Characters same as those given for the Family.
172. PELECANUS PHILIPPENSIS Gmelin.
SPOTTED-BILLED PELICAN.
- Pelecanus philippensis Gmelin, Syst. Nat. (1788), 1, pt. 2, 571; Grant, Cat. Birds Brit. Mus. (1898), 26, 471; Sharpe, Hand-List (1899), 1, 238; Oates, Cat. Birds’ Eggs (1902), 2, 217; McGregor, Bull. Philippine Mus. (1904), 4, 14, pls. 3 & 4; McGregor and Worcester, Hand-List (1906), 40; Dubois, Genera Avium, Pelecanidæ (1907), 3, pl. fig. 4.
- Pelecanus manillensis Oates, Birds Brit. Burmah (1883), 2, 236; Hume, Nests & Eggs Ind. Bds. Oates ed. (1890), 3, 276.
Pa-ga′-la, Manila.
Luzon (Sonnerat, McGregor, Worcester); Mindanao (Mearns). India and Ceylon, south to Burmah and Malay Peninsula, east to China and Hainan.
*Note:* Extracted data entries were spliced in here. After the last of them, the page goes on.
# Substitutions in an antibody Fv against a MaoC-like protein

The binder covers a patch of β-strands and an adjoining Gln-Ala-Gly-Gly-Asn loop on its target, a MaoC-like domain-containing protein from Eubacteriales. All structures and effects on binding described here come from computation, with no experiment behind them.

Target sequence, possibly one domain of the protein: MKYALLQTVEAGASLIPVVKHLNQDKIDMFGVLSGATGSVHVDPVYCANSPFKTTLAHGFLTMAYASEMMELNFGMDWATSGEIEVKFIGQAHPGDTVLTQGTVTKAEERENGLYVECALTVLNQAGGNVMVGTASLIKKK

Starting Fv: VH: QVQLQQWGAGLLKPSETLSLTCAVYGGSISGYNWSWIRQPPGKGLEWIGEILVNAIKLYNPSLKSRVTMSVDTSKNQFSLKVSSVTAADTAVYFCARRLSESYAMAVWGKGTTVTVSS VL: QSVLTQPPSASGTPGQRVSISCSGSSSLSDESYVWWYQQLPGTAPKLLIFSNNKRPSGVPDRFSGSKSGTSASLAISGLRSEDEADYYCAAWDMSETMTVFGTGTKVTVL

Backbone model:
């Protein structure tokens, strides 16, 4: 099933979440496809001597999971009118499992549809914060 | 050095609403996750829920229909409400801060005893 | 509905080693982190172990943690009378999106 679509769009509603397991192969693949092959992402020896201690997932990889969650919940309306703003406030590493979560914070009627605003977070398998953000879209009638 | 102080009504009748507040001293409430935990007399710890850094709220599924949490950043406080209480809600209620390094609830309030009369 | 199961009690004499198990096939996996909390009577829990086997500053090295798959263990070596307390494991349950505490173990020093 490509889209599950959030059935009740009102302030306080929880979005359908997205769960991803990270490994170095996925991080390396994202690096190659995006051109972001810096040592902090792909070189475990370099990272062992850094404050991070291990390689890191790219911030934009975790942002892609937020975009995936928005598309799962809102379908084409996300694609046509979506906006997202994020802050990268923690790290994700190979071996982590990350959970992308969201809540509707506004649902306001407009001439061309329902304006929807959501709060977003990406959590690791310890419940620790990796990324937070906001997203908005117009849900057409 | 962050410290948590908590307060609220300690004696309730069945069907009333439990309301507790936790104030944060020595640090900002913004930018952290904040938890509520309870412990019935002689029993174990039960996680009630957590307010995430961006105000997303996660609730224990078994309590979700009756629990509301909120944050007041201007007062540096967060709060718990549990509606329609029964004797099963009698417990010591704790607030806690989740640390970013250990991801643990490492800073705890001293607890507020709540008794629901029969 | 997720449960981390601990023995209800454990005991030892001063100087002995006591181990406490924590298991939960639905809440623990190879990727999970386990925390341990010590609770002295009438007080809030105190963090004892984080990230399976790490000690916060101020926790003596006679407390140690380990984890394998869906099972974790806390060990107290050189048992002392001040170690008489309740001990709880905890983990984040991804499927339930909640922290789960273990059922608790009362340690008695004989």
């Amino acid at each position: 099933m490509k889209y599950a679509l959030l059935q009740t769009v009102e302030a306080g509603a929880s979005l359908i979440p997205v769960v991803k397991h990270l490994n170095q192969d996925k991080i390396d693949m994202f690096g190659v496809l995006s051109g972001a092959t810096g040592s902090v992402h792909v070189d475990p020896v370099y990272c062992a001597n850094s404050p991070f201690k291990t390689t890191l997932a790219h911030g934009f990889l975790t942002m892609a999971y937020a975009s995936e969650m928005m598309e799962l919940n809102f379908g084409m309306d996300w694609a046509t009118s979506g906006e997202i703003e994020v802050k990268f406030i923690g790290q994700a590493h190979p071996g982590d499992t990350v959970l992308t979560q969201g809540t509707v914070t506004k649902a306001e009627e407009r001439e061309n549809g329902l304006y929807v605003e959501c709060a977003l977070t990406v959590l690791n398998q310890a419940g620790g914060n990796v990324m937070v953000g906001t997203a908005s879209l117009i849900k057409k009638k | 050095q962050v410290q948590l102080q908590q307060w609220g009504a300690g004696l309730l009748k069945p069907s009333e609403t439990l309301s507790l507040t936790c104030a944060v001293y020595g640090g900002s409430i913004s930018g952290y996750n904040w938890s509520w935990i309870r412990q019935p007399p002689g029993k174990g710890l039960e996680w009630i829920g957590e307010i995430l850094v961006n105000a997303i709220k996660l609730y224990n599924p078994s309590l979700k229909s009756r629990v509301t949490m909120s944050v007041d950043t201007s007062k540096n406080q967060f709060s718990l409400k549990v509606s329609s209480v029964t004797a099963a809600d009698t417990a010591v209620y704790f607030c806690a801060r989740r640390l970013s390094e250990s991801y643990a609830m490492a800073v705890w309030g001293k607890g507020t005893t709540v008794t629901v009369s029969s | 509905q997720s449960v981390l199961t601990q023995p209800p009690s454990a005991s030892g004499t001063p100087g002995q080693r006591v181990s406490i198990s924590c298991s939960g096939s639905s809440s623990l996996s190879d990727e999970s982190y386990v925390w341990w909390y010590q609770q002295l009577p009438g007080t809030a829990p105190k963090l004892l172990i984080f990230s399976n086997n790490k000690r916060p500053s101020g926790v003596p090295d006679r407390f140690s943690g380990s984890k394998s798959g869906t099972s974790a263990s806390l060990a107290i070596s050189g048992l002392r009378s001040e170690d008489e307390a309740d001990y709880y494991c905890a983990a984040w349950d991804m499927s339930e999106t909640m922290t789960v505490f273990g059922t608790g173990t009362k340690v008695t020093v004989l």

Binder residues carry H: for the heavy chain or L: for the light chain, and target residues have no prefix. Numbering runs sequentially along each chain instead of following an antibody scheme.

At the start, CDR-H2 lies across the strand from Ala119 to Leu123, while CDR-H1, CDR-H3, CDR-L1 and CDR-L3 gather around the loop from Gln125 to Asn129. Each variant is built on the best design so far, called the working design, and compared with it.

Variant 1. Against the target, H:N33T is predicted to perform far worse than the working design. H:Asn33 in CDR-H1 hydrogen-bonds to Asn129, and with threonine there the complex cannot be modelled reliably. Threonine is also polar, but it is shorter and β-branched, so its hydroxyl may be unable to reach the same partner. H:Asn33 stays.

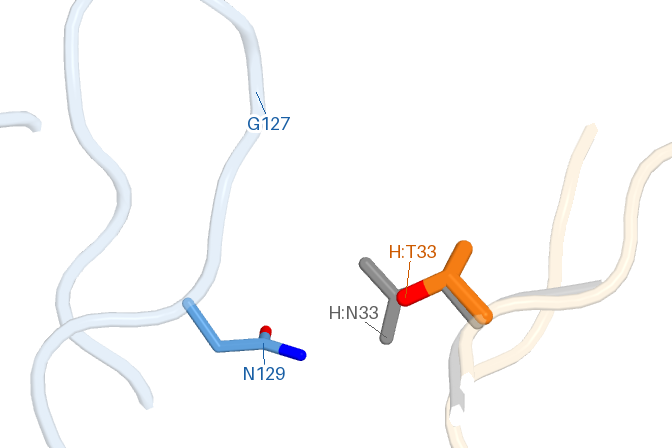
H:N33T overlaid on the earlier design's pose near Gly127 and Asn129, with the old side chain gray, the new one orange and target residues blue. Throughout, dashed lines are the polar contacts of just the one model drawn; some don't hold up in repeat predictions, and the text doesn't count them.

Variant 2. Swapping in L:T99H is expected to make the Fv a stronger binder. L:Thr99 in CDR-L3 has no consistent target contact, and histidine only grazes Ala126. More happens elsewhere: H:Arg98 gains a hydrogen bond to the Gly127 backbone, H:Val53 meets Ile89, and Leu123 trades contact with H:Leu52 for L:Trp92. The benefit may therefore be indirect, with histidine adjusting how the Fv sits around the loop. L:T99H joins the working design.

“Adult in breeding plumage.—(September to February). General color pure white; forehead, top of head, fairly long crest, cheeks, and neck covered with dense curly, very soft, pure white feathers, with their black bases more or less visible; hind neck, from crest to upper back, covered with soft grayish brown feathers, forming a mane; upper back, scapulars, and wing-coverts white, tinged, especially on the lesser wing-coverts, with cream-color; winglet, primaries, and primary-coverts brownish black, with the upper surface of the shafts dark; secondaries grayish brown, paler on the outer web and shading into brownish gray on innermost secondaries; an interscapular line down the middle of upper back; lower back, rump, flanks, under tail-coverts, axillars, and under wing-coverts vinaceous; rest of under parts pure white, chest and upper breast tinged with yellow; tail-feathers ashy, paler toward the tips and with dark shafts. Tail composed of 22 feathers. ‘Bill pinkish yellow, the lateral portions of the upper mandible with large bluish black spots; the nail and terminal halves of both mandibles orange-yellow; central portions of sides of lower mandible smeared with bluish black; pouch dull purple, blotched and spotted with bluish black; eyelids and skin round eye orange-yellow; skin in front of eye livid; legs and feet very dark brown; claws yellowish horn; iris stone-white, varying to pale yellow, clouded with brown.’ (Oates.) Length, 1,295 to 1,500; culmen, 320 to 368; wing, 558 to 610; tail, 203 to 421; tarsus, 84 to 96. The female is somewhat smaller than the male, but not conspicuously so.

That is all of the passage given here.